**Directions:**
Given the listing below, write out exactly the lines starting with the line that has "Advisor: Yes, enhanced, and" and going on through the line that has "Advisor: Yes, a", both kept.

━━━━

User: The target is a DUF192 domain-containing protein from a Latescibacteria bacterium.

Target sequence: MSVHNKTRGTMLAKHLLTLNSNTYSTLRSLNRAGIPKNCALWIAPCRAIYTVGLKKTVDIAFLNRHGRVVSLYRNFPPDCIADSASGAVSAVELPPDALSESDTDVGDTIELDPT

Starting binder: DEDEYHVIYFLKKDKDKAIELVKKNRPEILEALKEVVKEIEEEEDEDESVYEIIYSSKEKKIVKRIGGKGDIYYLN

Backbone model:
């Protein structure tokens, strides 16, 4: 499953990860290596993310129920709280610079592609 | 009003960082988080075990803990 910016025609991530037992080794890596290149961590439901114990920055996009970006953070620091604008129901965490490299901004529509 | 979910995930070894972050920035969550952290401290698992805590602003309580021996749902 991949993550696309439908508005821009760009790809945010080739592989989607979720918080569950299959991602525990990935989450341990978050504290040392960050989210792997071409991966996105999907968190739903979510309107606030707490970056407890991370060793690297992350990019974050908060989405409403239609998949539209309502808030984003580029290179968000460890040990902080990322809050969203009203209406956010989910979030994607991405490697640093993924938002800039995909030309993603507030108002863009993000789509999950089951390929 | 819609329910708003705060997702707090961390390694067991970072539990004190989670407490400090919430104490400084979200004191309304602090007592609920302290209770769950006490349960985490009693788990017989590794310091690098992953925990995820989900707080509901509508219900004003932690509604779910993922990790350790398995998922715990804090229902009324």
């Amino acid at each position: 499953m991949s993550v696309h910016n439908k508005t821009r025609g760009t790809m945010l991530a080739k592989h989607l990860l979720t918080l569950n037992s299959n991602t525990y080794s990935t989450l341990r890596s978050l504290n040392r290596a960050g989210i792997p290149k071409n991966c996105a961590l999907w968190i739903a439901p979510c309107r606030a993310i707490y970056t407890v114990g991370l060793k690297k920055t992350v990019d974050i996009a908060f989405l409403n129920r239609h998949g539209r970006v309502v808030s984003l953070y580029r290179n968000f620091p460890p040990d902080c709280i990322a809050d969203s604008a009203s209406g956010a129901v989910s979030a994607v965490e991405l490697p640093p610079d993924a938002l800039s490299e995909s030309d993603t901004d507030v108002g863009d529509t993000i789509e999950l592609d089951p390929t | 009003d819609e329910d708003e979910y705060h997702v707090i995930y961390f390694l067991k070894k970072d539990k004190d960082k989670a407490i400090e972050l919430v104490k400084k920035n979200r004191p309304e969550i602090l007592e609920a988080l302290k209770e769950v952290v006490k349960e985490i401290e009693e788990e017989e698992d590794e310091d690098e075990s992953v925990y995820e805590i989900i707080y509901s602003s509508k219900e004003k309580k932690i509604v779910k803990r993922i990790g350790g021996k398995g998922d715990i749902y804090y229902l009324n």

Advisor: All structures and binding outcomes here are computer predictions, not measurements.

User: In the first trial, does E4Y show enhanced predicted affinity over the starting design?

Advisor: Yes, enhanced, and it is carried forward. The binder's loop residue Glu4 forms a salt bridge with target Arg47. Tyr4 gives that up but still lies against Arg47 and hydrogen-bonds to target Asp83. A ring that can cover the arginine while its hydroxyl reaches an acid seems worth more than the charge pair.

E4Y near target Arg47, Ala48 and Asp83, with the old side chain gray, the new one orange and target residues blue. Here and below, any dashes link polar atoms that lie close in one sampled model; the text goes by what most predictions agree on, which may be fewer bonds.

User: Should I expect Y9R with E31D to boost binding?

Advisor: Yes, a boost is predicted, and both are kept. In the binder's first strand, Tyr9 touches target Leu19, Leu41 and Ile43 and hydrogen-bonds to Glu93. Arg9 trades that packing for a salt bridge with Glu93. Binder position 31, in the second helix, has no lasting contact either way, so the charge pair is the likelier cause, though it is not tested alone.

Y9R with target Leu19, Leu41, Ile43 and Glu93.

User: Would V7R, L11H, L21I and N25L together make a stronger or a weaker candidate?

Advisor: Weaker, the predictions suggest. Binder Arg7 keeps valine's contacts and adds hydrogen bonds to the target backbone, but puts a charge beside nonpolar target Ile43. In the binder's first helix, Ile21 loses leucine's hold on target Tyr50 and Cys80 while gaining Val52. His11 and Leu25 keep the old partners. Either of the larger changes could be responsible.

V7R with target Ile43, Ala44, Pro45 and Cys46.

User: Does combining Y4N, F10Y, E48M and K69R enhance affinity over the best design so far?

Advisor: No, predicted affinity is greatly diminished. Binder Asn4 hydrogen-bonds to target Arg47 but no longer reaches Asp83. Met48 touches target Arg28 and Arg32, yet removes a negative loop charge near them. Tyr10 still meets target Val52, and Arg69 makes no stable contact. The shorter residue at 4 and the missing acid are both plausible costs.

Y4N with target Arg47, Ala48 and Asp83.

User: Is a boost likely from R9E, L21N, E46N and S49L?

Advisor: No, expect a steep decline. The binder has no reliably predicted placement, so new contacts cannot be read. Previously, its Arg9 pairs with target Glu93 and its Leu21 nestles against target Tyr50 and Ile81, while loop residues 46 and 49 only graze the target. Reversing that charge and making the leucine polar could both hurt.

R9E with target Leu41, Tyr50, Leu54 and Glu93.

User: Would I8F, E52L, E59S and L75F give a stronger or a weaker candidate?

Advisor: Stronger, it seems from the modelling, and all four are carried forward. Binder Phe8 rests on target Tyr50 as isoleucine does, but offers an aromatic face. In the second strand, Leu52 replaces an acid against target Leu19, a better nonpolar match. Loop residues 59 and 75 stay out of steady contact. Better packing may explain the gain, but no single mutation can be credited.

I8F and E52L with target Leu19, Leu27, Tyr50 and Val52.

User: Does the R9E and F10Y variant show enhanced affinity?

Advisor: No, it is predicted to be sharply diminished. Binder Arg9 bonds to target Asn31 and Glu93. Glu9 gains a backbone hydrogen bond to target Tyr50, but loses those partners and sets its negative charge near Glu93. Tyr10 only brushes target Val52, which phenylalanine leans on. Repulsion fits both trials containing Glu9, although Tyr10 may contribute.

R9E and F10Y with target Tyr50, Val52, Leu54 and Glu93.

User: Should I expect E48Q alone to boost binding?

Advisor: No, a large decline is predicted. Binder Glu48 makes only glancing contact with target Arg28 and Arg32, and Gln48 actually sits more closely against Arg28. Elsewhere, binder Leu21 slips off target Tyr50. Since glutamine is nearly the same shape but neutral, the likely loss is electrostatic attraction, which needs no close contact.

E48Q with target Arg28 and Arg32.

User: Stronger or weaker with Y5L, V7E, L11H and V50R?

━━━━

**Task result:**
Advisor: Yes, enhanced, and it is carried forward. The binder's loop residue Glu4 forms a salt bridge with target Arg47. Tyr4 gives that up but still lies against Arg47 and hydrogen-bonds to target Asp83. A ring that can cover the arginine while its hydroxyl reaches an acid seems worth more than the charge pair.

E4Y near target Arg47, Ala48 and Asp83, with the old side chain gray, the new one orange and target residues blue. Here and below, any dashes link polar atoms that lie close in one sampled model; the text goes by what most predictions agree on, which may be fewer bonds.

User: Should I expect Y9R with E31D to boost binding?

Advisor: Yes, a boost is predicted, and both are kept. In the binder's first strand, Tyr9 touches target Leu19, Leu41 and Ile43 and hydrogen-bonds to Glu93. Arg9 trades that packing for a salt bridge with Glu93. Binder position 31, in the second helix, has no lasting contact either way, so the charge pair is the likelier cause, though it is not tested alone.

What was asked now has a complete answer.